*** Exercise inputs ***

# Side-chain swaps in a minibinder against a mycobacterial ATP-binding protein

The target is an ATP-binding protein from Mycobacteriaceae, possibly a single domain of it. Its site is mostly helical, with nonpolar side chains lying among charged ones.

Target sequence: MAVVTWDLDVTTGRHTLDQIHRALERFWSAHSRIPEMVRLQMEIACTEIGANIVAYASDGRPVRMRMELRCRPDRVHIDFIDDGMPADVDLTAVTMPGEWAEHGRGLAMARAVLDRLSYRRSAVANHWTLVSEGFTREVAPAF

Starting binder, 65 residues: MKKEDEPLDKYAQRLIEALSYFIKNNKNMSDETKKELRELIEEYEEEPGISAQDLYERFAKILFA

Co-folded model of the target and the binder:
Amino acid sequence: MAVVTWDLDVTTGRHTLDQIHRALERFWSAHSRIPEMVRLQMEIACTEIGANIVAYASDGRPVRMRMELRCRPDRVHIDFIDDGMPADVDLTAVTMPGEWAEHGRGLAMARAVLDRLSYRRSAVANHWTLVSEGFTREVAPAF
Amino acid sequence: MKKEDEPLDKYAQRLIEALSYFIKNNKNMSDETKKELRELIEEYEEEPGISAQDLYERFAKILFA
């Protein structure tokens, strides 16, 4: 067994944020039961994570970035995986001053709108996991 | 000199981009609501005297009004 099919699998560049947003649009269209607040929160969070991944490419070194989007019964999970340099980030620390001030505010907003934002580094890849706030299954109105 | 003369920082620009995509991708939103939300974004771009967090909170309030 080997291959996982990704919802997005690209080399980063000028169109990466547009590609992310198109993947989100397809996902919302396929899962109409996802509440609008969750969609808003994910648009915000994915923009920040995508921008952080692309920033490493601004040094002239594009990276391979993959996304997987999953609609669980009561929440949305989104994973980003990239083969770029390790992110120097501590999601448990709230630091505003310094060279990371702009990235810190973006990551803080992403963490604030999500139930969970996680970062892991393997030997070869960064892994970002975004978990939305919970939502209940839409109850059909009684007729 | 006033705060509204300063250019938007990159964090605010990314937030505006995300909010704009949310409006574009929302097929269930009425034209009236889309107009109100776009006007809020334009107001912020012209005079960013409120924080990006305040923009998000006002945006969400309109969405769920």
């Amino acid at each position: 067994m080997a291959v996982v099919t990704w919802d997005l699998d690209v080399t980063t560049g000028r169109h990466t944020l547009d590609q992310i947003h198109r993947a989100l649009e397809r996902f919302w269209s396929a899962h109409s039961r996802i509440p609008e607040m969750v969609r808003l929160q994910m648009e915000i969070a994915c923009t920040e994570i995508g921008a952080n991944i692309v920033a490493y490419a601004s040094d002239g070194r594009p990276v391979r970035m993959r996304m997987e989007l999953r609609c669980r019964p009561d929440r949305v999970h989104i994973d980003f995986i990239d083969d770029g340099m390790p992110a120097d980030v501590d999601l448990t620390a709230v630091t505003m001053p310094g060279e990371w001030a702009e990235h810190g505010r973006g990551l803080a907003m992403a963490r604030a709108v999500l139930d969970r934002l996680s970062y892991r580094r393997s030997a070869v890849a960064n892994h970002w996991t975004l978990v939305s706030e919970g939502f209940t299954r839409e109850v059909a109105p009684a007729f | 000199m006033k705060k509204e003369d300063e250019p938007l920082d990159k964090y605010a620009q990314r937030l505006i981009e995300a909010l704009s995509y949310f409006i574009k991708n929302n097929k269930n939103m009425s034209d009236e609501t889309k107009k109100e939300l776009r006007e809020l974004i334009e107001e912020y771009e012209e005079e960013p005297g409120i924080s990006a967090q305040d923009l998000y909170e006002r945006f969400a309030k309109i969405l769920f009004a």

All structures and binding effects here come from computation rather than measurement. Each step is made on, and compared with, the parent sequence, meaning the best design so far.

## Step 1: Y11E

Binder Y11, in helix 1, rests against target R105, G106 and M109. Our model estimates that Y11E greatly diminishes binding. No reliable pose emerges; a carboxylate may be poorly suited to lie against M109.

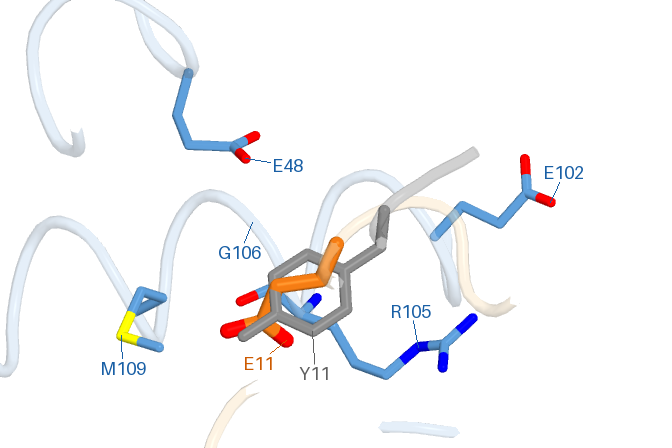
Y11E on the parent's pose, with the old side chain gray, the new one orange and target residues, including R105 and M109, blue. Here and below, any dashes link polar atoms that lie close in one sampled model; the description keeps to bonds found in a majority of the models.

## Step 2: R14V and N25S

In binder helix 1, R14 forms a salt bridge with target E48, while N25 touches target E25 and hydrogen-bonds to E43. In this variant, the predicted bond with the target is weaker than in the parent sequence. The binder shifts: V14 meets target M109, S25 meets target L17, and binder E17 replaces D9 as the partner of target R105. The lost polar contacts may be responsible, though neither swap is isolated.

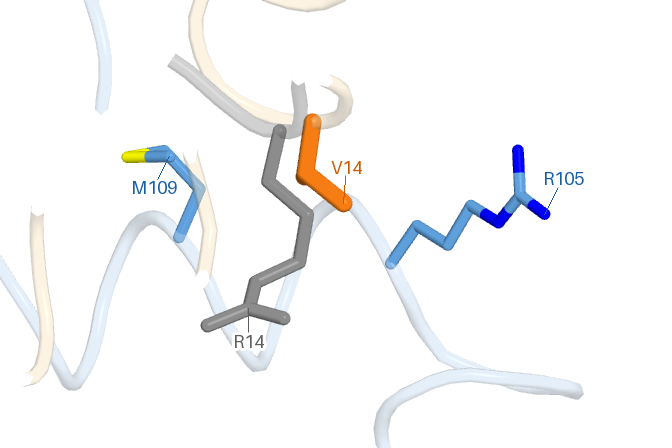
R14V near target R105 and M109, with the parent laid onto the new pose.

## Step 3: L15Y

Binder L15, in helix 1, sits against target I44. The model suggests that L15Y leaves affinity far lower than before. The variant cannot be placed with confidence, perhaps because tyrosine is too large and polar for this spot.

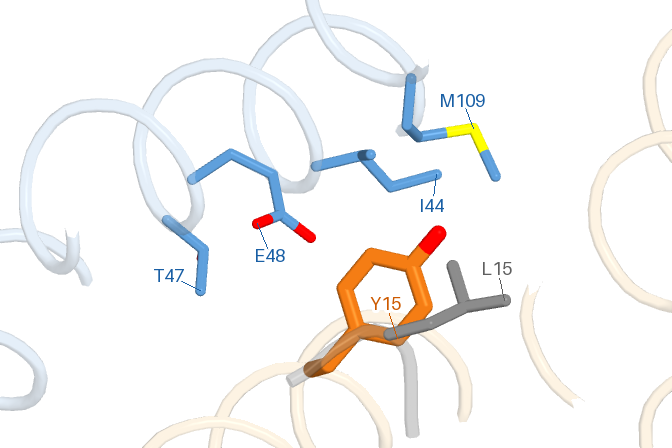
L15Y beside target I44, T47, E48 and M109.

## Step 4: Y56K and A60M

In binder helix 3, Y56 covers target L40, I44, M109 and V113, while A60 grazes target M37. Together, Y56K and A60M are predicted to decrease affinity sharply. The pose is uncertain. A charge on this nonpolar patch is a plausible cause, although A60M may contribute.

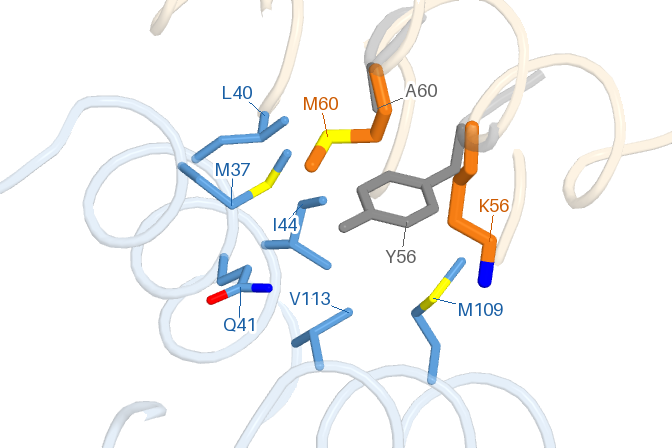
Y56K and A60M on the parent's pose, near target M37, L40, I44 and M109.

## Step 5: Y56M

*** End of Exercise inputs ***

• _Directions_
Transcribe the data exactly, minus any images.

• _Written solution_
# Side-chain swaps in a minibinder against a mycobacterial ATP-binding protein

The target is an ATP-binding protein from Mycobacteriaceae, possibly a single domain of it. Its site is mostly helical, with nonpolar side chains lying among charged ones.

Target sequence: MAVVTWDLDVTTGRHTLDQIHRALERFWSAHSRIPEMVRLQMEIACTEIGANIVAYASDGRPVRMRMELRCRPDRVHIDFIDDGMPADVDLTAVTMPGEWAEHGRGLAMARAVLDRLSYRRSAVANHWTLVSEGFTREVAPAF

Starting binder, 65 residues: MKKEDEPLDKYAQRLIEALSYFIKNNKNMSDETKKELRELIEEYEEEPGISAQDLYERFAKILFA

Co-folded model of the target and the binder:
Amino acid sequence: MAVVTWDLDVTTGRHTLDQIHRALERFWSAHSRIPEMVRLQMEIACTEIGANIVAYASDGRPVRMRMELRCRPDRVHIDFIDDGMPADVDLTAVTMPGEWAEHGRGLAMARAVLDRLSYRRSAVANHWTLVSEGFTREVAPAF
Amino acid sequence: MKKEDEPLDKYAQRLIEALSYFIKNNKNMSDETKKELRELIEEYEEEPGISAQDLYERFAKILFA
């Protein structure tokens, strides 16, 4: 067994944020039961994570970035995986001053709108996991 | 000199981009609501005297009004 099919699998560049947003649009269209607040929160969070991944490419070194989007019964999970340099980030620390001030505010907003934002580094890849706030299954109105 | 003369920082620009995509991708939103939300974004771009967090909170309030 080997291959996982990704919802997005690209080399980063000028169109990466547009590609992310198109993947989100397809996902919302396929899962109409996802509440609008969750969609808003994910648009915000994915923009920040995508921008952080692309920033490493601004040094002239594009990276391979993959996304997987999953609609669980009561929440949305989104994973980003990239083969770029390790992110120097501590999601448990709230630091505003310094060279990371702009990235810190973006990551803080992403963490604030999500139930969970996680970062892991393997030997070869960064892994970002975004978990939305919970939502209940839409109850059909009684007729 | 006033705060509204300063250019938007990159964090605010990314937030505006995300909010704009949310409006574009929302097929269930009425034209009236889309107009109100776009006007809020334009107001912020012209005079960013409120924080990006305040923009998000006002945006969400309109969405769920």
């Amino acid at each position: 067994m080997a291959v996982v099919t990704w919802d997005l699998d690209v080399t980063t560049g000028r169109h990466t944020l547009d590609q992310i947003h198109r993947a989100l649009e397809r996902f919302w269209s396929a899962h109409s039961r996802i509440p609008e607040m969750v969609r808003l929160q994910m648009e915000i969070a994915c923009t920040e994570i995508g921008a952080n991944i692309v920033a490493y490419a601004s040094d002239g070194r594009p990276v391979r970035m993959r996304m997987e989007l999953r609609c669980r019964p009561d929440r949305v999970h989104i994973d980003f995986i990239d083969d770029g340099m390790p992110a120097d980030v501590d999601l448990t620390a709230v630091t505003m001053p310094g060279e990371w001030a702009e990235h810190g505010r973006g990551l803080a907003m992403a963490r604030a709108v999500l139930d969970r934002l996680s970062y892991r580094r393997s030997a070869v890849a960064n892994h970002w996991t975004l978990v939305s706030e919970g939502f209940t299954r839409e109850v059909a109105p009684a007729f | 000199m006033k705060k509204e003369d300063e250019p938007l920082d990159k964090y605010a620009q990314r937030l505006i981009e995300a909010l704009s995509y949310f409006i574009k991708n929302n097929k269930n939103m009425s034209d009236e609501t889309k107009k109100e939300l776009r006007e809020l974004i334009e107001e912020y771009e012209e005079e960013p005297g409120i924080s990006a967090q305040d923009l998000y909170e006002r945006f969400a309030k309109i969405l769920f009004a």

All structures and binding effects here come from computation rather than measurement. Each step is made on, and compared with, the parent sequence, meaning the best design so far.

## Step 1: Y11E

Binder Y11, in helix 1, rests against target R105, G106 and M109. Our model estimates that Y11E greatly diminishes binding. No reliable pose emerges; a carboxylate may be poorly suited to lie against M109.

Y11E on the parent's pose, with the old side chain gray, the new one orange and target residues, including R105 and M109, blue. Here and below, any dashes link polar atoms that lie close in one sampled model; the description keeps to bonds found in a majority of the models.

## Step 2: R14V and N25S

In binder helix 1, R14 forms a salt bridge with target E48, while N25 touches target E25 and hydrogen-bonds to E43. In this variant, the predicted bond with the target is weaker than in the parent sequence. The binder shifts: V14 meets target M109, S25 meets target L17, and binder E17 replaces D9 as the partner of target R105. The lost polar contacts may be responsible, though neither swap is isolated.

R14V near target R105 and M109, with the parent laid onto the new pose.

## Step 3: L15Y

Binder L15, in helix 1, sits against target I44. The model suggests that L15Y leaves affinity far lower than before. The variant cannot be placed with confidence, perhaps because tyrosine is too large and polar for this spot.

L15Y beside target I44, T47, E48 and M109.

## Step 4: Y56K and A60M

In binder helix 3, Y56 covers target L40, I44, M109 and V113, while A60 grazes target M37. Together, Y56K and A60M are predicted to decrease affinity sharply. The pose is uncertain. A charge on this nonpolar patch is a plausible cause, although A60M may contribute.

Y56K and A60M on the parent's pose, near target M37, L40, I44 and M109.

## Step 5: Y56M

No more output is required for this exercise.